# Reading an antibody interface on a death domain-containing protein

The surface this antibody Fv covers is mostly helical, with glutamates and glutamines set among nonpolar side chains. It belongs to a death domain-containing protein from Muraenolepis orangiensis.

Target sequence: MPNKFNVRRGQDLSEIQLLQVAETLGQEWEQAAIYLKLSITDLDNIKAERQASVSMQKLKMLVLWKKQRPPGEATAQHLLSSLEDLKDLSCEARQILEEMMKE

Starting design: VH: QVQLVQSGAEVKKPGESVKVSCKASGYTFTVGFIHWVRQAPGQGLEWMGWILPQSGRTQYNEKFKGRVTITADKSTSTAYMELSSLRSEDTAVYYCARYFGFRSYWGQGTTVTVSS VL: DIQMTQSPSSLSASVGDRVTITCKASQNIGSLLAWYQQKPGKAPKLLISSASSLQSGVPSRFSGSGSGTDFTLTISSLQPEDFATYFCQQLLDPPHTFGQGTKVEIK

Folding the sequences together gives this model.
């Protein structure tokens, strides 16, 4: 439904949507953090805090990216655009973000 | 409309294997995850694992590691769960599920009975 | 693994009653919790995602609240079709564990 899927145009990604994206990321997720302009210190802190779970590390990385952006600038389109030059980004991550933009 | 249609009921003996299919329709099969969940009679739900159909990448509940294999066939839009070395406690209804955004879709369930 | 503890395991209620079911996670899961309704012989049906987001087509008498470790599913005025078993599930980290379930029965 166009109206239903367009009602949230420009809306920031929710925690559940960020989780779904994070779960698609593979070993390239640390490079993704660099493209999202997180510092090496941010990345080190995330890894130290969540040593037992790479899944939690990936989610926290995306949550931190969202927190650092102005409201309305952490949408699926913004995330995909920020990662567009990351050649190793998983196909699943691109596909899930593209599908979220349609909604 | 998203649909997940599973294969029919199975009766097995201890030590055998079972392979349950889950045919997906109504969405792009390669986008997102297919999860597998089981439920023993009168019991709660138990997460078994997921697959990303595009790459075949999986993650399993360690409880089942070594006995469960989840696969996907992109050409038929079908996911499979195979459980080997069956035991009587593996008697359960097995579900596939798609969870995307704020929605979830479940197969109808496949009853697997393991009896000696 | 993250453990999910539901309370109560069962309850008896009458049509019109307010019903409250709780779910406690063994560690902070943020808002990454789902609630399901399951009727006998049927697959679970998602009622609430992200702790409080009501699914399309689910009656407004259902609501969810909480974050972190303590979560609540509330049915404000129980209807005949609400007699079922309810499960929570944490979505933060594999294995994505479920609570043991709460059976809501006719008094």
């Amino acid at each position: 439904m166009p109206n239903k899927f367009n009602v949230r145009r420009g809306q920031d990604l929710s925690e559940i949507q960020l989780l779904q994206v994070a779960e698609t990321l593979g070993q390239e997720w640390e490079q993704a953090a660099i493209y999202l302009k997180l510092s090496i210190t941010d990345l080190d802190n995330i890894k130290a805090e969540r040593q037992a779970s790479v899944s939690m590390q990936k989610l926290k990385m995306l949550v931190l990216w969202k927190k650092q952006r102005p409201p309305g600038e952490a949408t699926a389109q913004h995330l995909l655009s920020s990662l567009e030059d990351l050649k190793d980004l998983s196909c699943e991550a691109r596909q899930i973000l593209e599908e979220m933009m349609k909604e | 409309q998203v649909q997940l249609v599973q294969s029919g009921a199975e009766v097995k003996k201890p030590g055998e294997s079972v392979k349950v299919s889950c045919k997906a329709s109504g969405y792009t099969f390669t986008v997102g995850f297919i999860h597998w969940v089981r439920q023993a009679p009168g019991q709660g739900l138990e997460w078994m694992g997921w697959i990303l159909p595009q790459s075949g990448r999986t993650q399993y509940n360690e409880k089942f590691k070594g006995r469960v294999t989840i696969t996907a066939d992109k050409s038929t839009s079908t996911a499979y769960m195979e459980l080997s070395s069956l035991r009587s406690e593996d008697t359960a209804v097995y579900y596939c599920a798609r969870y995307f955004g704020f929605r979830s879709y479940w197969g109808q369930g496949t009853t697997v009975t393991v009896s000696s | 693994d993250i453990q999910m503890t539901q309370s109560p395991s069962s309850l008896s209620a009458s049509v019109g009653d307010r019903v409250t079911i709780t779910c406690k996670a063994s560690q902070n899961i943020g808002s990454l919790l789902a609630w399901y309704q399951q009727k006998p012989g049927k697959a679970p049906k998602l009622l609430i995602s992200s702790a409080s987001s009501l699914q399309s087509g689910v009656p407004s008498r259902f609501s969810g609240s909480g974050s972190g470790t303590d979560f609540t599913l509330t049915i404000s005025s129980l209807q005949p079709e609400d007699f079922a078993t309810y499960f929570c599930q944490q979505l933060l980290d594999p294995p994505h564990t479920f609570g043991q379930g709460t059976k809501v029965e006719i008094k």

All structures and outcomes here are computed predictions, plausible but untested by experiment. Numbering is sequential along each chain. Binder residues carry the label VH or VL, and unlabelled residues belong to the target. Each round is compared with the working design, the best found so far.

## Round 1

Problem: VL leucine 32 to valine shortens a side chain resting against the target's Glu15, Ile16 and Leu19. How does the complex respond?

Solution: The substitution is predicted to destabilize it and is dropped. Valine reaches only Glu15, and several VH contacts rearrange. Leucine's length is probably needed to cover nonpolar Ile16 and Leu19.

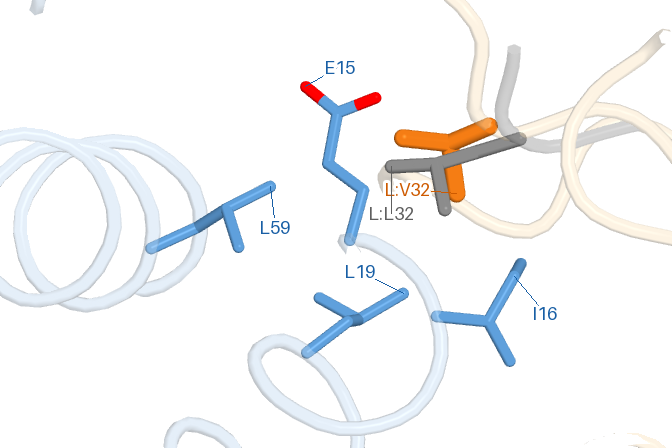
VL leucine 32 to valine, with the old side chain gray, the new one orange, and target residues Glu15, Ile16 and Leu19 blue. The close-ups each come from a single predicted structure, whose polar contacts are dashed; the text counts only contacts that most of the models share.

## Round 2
━━━
- _ABOUT THIS EXERCISE_
Keeping every character as it is, restate the lines above that run from the line with "All structures and" through the line with "Solution: The substitution", both included, and nothing else.

- _ANSWER AREA_
All structures and outcomes here are computed predictions, plausible but untested by experiment. Numbering is sequential along each chain. Binder residues carry the label VH or VL, and unlabelled residues belong to the target. Each round is compared with the working design, the best found so far.

## Round 1

Problem: VL leucine 32 to valine shortens a side chain resting against the target's Glu15, Ile16 and Leu19. How does the complex respond?

Solution: The substitution is predicted to destabilize it and is dropped. Valine reaches only Glu15, and several VH contacts rearrange. Leucine's length is probably needed to cover nonpolar Ile16 and Leu19.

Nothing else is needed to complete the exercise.